Overall, the preponderance of available epidemiologic studies have found that when used consistently and correctly, condoms are highly effective in preventing the sexual transmission of HIV infection and reduce the risk of other STDs.

====Genital ulcer diseases and HPV infection ====
Genital ulcer diseases and HPV infections can occur in both male and female genital areas that are covered or protected by a latex condom, as well as in areas that are not covered. Consistent and correct use of latex condoms reduces the risk of genital herpes, syphilis, and chancroid only when the infected area or site of potential exposure is protected. Condom use may reduce the risk for HPV infection and HPV-associated diseases (e.g., genital warts and cervical cancer).

Genital ulcer diseases include genital herpes, syphilis, and chancroid. These diseases are transmitted primarily through “skin-to-skin” contact from sores/ulcers or infected skin that looks normal. HPV infections are transmitted through contact with infected genital skin or mucosal surfaces/secretions. Genital ulcer diseases and HPV infection can occur in male or female genital areas that are covered (protected by the condom) as well as those areas that are not.

Laboratory studies have demonstrated that latex condoms provide an essentially impermeable barrier to particles the size of STD pathogens.

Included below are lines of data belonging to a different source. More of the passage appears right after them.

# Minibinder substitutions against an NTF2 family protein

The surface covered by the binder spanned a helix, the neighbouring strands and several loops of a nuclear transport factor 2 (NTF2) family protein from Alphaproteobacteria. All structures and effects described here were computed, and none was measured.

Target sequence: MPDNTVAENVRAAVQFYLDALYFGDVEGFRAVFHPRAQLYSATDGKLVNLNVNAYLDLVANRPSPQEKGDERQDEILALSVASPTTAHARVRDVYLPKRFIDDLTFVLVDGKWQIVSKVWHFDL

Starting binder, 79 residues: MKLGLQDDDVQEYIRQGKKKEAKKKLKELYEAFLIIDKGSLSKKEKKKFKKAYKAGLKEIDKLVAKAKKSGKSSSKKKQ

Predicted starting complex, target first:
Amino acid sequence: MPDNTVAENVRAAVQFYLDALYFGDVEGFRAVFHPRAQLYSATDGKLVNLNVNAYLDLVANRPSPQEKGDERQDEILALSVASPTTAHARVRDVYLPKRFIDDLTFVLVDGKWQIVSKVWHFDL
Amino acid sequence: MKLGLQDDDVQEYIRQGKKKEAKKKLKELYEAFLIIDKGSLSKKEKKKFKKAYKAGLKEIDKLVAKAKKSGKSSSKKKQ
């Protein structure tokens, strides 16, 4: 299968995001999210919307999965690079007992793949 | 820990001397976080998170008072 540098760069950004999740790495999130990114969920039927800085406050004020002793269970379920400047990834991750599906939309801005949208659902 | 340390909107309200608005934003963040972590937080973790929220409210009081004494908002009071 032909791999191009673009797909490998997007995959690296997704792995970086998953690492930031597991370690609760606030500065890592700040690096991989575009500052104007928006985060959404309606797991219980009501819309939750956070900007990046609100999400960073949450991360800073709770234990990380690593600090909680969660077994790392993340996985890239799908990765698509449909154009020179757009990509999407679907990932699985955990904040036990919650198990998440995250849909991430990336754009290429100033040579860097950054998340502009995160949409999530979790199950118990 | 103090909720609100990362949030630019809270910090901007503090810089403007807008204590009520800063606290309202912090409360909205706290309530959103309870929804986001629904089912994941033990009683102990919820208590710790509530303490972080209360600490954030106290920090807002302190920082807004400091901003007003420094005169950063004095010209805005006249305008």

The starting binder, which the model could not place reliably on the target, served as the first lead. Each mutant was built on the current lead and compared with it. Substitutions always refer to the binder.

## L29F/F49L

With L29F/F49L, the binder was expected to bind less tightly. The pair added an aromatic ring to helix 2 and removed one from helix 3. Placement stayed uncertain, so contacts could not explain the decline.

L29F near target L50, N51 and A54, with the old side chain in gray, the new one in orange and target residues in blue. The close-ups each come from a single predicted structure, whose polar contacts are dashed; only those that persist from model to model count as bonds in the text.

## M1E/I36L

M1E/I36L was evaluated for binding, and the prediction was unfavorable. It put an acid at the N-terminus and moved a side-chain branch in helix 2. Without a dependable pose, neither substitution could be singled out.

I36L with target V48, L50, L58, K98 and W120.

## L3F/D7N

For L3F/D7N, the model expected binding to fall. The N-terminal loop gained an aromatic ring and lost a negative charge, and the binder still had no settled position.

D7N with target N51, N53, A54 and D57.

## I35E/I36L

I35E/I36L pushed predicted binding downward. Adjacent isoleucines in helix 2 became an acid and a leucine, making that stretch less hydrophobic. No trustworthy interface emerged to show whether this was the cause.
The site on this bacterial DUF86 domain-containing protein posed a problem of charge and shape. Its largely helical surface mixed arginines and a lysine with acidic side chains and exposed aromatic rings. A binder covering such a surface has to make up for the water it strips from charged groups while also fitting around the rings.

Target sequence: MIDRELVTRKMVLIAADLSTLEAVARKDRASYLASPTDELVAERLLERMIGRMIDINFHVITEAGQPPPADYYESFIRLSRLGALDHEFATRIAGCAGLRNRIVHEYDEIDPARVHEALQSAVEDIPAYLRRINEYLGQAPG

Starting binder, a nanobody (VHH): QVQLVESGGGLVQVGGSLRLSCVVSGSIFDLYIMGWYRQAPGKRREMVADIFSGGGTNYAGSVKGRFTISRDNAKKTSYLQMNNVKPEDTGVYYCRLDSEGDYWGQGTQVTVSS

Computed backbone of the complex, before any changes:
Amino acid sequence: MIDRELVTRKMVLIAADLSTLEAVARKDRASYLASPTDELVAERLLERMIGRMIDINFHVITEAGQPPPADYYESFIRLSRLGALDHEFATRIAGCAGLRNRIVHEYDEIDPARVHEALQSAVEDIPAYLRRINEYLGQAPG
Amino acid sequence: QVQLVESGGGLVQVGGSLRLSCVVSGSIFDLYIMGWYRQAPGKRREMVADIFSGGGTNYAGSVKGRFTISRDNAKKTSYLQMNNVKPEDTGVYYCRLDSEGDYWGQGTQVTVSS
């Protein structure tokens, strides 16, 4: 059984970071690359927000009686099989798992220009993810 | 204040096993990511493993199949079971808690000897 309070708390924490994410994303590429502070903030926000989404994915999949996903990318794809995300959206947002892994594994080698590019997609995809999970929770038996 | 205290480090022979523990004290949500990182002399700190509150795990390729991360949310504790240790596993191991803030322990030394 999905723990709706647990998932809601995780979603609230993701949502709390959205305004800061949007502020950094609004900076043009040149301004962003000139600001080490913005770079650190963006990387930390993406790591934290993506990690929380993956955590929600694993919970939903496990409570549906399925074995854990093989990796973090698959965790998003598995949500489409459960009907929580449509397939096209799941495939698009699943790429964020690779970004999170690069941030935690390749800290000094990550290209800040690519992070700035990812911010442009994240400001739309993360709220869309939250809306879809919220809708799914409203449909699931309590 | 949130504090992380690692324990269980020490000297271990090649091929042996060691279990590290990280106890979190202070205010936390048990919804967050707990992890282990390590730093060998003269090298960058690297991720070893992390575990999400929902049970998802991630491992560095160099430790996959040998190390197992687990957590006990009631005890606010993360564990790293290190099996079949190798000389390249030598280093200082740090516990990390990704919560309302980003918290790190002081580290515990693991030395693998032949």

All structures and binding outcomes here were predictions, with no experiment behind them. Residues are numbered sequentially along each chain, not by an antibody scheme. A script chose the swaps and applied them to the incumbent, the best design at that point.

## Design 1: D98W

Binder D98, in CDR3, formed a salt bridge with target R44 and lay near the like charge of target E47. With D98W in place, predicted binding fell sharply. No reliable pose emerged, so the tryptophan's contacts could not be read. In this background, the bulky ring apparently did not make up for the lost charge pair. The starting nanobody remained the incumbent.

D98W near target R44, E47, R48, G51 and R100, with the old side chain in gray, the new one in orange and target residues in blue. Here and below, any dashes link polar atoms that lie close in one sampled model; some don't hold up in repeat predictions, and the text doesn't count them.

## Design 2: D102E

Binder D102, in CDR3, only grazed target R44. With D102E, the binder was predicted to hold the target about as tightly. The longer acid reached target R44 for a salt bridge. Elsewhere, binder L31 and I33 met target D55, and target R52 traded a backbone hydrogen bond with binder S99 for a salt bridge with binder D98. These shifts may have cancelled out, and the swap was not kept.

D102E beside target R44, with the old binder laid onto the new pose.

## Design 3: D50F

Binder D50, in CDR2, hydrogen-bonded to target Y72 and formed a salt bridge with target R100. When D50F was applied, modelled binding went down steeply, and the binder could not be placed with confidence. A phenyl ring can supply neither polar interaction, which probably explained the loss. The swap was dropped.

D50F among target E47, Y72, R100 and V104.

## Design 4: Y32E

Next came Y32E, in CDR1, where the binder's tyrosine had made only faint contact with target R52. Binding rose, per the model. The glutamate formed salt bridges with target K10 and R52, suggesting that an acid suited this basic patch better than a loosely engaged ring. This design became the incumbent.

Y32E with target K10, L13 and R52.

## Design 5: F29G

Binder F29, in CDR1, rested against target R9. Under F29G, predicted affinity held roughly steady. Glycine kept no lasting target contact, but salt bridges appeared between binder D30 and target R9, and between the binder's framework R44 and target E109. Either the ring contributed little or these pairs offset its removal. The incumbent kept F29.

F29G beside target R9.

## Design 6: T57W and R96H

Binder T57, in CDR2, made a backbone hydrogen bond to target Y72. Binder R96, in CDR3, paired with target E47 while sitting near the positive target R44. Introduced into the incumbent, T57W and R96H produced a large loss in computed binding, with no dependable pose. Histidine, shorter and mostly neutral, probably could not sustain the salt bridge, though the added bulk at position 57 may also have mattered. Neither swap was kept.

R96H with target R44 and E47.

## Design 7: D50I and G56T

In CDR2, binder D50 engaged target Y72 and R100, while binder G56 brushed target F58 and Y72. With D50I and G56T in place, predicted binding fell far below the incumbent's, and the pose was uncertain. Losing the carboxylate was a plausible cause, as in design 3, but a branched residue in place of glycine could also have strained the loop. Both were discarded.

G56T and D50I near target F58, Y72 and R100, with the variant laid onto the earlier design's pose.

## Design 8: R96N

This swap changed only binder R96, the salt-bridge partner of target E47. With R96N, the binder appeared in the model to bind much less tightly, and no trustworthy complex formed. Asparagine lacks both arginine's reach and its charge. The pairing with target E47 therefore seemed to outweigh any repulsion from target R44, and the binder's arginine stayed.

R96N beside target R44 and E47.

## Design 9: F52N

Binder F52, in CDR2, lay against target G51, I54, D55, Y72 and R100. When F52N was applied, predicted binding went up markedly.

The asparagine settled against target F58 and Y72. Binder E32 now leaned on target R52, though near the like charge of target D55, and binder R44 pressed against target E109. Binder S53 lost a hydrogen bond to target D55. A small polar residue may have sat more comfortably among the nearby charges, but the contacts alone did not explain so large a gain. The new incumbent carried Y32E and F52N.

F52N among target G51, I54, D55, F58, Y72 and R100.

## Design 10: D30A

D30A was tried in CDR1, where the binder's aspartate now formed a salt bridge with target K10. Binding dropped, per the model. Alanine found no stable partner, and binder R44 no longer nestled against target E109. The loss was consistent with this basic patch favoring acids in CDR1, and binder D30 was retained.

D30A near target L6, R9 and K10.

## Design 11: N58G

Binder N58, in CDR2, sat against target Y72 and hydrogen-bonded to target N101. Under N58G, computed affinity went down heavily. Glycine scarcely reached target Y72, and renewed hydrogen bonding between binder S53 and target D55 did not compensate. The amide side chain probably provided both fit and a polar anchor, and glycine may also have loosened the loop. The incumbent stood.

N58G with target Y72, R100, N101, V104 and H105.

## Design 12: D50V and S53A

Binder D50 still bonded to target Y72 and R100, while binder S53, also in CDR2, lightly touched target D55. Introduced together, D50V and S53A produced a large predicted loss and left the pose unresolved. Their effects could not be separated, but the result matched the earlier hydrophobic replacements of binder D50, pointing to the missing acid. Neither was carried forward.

Protection against genital ulcer diseases and HPV depends on the site of the sore/ulcer or infection. Latex condoms can only protect against transmission when the ulcers or infections are in genital areas that are covered or protected by the condom. Thus, consistent and correct use of latex condoms would be expected to protect against transmission of genital ulcer diseases and HPV in some, but not all, instances.

Epidemiologic studies that compare infection rates among condom users and nonusers provide evidence that latex condoms provide limited protection against syphilis and herpes simplex virus-2 transmission. No conclusive studies have specifically addressed the transmission of chancroid and condom use, although several studies have documented a reduced risk of genital ulcers associated with increased condom use in settings where chancroid is a leading cause of genital ulcers.

Condom use may reduce the risk for HPV-associated diseases (e.g., genital warts and cervical cancer) and may mitigate the other adverse consequences of infection with HPV; condom use has been associated with higher rates of regression of cervical intraepithelial neoplasia (CIN) and clearance of HPV infection in women, and with regression of HPV-associated penile lesions in men. A limited number of prospective studies have demonstrated a protective effect of condoms on the acquisition of genital HPV.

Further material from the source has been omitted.